The latter three great traditions in the manufacture of stone tools—and the less clear-cut pebble tools before them—are all we have to show of the cultures of the men of those times. Changes happened in each of the traditions. As time went on, the tools in each tradition were better made. There could also be slight regional differences in the tools within one tradition. Thus, tools with small differences, but all belonging to one tradition, can be given special group (facies) names.

This naming of special groups has been going on for some time. Here are some of these names, since you may see them used in museum displays of flint tools, or in books. Within each tradition of tool-making (save the chopper tools), the earliest tool type is at the bottom of the list, just as it appears in the lowest beds of a geological stratification.[3]

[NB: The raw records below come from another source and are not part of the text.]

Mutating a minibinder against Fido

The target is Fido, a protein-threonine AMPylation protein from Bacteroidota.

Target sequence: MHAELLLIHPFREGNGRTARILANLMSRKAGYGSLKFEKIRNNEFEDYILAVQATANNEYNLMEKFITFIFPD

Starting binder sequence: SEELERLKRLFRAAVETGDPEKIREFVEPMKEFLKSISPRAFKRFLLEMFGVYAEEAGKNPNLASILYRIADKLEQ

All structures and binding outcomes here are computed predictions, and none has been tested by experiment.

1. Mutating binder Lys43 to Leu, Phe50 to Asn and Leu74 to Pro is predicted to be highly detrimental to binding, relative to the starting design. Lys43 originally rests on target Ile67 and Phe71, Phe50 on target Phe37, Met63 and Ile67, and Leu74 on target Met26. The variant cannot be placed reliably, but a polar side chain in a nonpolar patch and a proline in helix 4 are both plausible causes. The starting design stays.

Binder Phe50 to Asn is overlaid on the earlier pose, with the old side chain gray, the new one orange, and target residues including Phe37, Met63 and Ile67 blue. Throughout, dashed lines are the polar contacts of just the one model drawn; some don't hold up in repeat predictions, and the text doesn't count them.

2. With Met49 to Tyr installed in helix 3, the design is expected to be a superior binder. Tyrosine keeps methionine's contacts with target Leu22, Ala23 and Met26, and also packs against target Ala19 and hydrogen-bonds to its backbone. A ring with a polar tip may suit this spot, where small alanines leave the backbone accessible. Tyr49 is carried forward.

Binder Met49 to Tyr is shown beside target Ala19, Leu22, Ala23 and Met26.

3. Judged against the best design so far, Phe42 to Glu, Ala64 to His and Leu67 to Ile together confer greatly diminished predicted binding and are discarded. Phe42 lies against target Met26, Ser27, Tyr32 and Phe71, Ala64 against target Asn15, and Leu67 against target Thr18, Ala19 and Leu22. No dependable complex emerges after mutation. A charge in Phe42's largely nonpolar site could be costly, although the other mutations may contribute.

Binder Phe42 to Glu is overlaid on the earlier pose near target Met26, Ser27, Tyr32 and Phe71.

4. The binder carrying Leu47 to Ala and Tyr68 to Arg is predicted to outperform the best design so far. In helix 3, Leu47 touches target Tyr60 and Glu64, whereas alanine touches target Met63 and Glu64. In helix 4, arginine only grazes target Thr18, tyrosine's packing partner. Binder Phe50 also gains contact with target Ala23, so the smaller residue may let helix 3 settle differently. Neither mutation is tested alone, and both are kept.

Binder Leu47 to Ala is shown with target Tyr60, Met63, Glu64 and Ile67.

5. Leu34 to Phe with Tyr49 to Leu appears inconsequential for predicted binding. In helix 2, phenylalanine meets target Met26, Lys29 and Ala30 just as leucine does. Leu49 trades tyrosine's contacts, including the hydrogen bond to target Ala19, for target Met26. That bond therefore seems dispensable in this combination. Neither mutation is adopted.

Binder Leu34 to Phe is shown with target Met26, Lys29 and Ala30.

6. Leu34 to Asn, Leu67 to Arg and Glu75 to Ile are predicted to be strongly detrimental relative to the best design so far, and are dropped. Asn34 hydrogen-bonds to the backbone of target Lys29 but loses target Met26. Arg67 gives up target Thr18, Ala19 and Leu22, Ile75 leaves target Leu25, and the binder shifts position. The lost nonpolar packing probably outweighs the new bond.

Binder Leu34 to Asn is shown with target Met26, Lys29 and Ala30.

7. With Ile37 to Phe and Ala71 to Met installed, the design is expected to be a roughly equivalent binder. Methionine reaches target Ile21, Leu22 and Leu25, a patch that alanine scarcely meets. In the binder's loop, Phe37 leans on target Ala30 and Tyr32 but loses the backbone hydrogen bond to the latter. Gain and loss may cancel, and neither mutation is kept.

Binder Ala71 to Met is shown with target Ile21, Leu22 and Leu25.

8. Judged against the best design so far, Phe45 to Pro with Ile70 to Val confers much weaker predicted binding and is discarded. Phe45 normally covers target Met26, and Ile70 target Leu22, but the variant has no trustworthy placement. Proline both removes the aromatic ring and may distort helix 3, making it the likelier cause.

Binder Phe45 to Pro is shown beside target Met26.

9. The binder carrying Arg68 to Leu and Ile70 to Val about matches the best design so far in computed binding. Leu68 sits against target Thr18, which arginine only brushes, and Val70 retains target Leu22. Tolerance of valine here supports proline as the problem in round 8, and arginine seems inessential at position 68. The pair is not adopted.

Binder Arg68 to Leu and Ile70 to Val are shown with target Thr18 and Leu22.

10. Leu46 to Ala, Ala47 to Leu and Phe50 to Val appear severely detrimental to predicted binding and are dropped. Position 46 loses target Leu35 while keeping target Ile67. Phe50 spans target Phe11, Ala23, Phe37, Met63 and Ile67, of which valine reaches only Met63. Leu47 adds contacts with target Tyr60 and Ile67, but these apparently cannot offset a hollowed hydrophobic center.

[3] Archeologists usually make their charts and lists with the earliest materials at the bottom and the latest on top, since this is the way they find them in the ground.

Chopper tool (all about equally early):
Anyathian (Burma)
Choukoutienian (China)
Patjitanian (Java)
Soan (India)

Flake:
“Typical Mousterian”
Levalloiso-Mousterian
Levalloisian
Tayacian
Clactonian (localized in England)

Core-biface:
Some blended elements in “Mousterian”
Micoquian (= Acheulean 6 and 7)
Acheulean
Abbevillian (once called “Chellean”)

Pebble tool:
Oldowan
Ain Hanech
pre-Stellenbosch
Kafuan

The core-biface and the flake traditions appear in the chart ([p. 65]).

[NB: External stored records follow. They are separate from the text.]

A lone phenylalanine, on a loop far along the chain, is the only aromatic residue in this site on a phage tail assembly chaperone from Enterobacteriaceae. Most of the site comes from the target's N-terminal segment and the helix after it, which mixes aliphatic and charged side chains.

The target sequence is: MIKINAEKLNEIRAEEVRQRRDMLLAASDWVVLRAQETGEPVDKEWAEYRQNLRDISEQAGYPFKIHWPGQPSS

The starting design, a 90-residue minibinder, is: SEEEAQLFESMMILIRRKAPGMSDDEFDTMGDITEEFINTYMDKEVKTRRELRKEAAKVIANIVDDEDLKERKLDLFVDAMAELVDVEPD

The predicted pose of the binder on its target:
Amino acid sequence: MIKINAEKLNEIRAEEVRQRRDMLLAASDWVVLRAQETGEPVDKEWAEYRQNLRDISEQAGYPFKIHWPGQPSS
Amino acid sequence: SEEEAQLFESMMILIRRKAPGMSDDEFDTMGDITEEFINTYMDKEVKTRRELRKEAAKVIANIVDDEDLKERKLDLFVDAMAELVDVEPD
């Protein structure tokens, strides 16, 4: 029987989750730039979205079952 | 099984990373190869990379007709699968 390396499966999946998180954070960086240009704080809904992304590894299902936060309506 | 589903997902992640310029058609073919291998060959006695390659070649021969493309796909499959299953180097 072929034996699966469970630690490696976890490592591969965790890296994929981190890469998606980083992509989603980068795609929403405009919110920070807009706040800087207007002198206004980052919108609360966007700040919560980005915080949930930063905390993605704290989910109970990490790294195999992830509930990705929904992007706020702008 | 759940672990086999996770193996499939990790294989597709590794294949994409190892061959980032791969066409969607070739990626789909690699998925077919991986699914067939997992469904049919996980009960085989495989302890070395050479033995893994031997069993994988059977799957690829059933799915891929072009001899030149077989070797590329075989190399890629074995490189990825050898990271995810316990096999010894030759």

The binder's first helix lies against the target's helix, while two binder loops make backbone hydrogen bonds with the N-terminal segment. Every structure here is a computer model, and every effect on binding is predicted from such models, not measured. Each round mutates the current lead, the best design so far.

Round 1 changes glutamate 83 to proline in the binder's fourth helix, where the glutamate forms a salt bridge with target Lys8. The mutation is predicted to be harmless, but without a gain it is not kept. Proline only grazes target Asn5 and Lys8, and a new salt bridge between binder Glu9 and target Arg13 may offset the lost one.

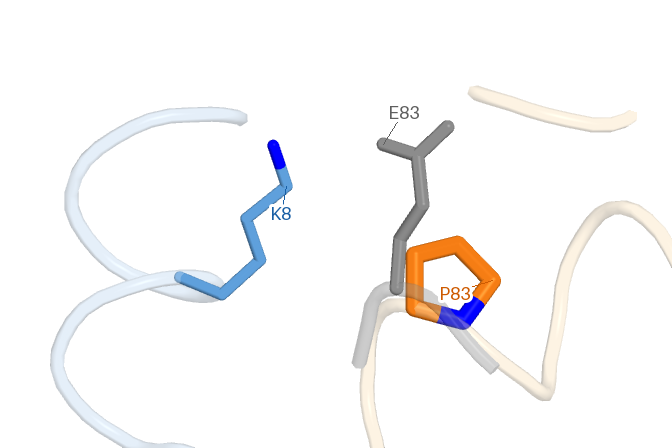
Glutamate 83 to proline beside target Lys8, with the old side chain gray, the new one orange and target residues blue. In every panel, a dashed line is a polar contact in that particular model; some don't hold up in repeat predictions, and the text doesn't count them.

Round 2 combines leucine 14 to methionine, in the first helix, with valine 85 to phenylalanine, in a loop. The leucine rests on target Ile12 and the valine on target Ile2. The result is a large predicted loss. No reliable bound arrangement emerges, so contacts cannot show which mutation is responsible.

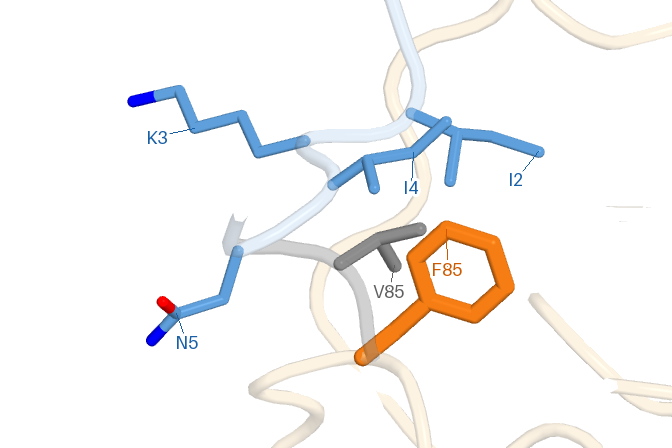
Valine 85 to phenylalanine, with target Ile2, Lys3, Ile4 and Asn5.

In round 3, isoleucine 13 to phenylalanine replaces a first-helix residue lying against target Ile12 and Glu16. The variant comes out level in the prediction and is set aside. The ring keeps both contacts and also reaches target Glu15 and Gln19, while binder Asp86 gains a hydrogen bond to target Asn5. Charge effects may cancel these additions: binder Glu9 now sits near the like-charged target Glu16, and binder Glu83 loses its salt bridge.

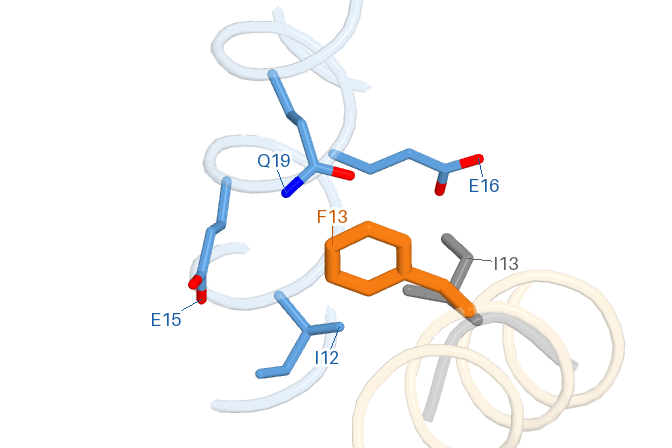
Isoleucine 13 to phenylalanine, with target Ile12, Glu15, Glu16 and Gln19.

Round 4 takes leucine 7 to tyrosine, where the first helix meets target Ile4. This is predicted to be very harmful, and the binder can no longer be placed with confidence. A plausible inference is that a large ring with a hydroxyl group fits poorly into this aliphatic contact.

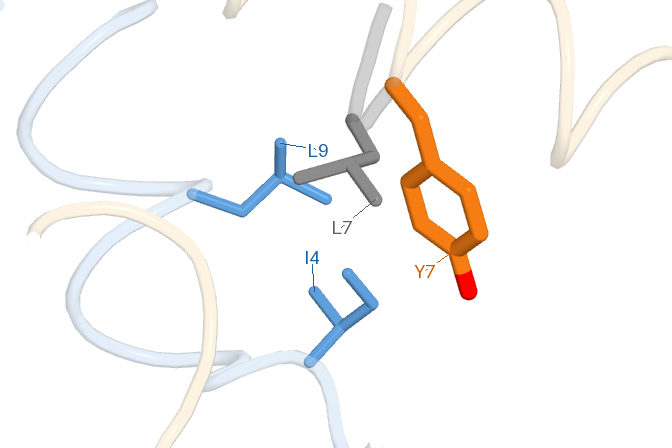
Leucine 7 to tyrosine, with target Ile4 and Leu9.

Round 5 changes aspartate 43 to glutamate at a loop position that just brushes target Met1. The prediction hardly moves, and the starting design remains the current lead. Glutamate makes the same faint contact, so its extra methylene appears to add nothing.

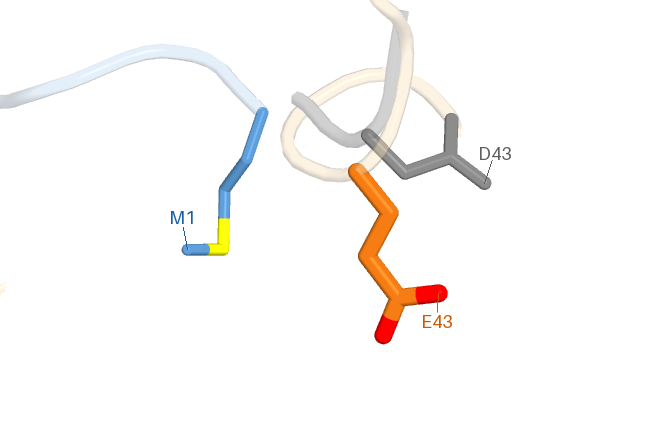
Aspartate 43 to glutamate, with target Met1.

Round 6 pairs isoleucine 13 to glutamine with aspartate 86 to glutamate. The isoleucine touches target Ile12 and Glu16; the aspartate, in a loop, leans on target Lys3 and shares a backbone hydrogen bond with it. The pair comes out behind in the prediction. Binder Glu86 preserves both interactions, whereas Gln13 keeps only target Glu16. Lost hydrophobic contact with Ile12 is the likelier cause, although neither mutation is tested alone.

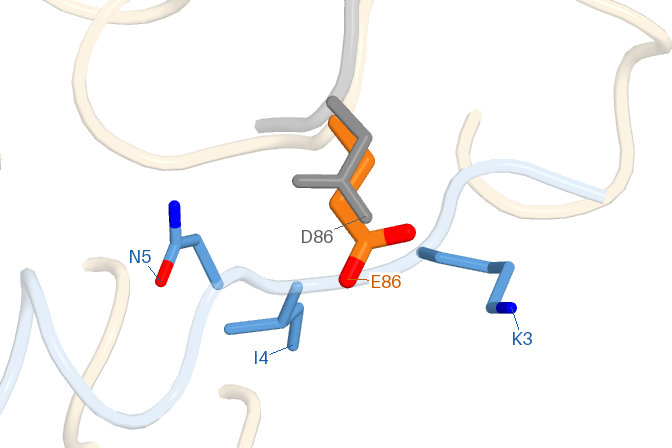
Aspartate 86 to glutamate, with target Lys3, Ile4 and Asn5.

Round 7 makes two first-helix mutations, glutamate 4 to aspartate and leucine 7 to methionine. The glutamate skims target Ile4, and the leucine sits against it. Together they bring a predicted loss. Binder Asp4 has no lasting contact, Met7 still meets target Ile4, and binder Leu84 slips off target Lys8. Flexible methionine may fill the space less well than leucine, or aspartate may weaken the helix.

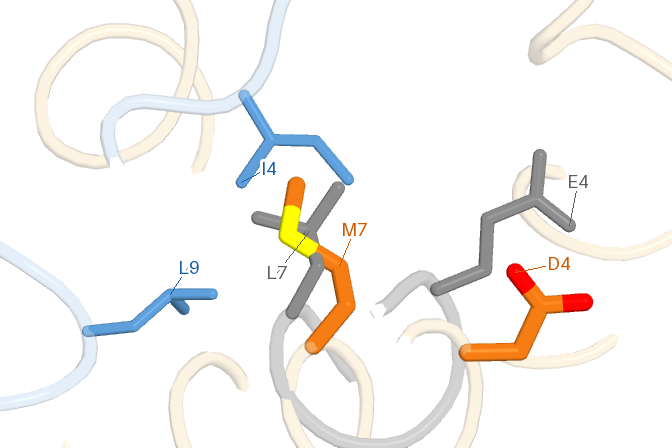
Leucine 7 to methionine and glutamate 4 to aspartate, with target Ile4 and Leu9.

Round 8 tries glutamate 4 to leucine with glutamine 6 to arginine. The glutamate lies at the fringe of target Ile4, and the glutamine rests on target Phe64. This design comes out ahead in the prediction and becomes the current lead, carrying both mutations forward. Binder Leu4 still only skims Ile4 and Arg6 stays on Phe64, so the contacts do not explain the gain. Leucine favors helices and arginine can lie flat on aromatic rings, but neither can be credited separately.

The early archeologists had many of the tool groups named before they ever realized that there were broader tool preparation traditions. This was understandable, for in dealing with the mixture of things that come out of glacial gravels the easiest thing to do first is to isolate individual types of tools into groups. First you put a bushel-basketful of tools on a table and begin matching up types. Then you give names to the groups of each type. The groups and the types are really matters of the archeologists’ choice; in real life, they were probably less exact than the archeologists’ lists of them. We now know pretty well in which of the early traditions the various early groups belong.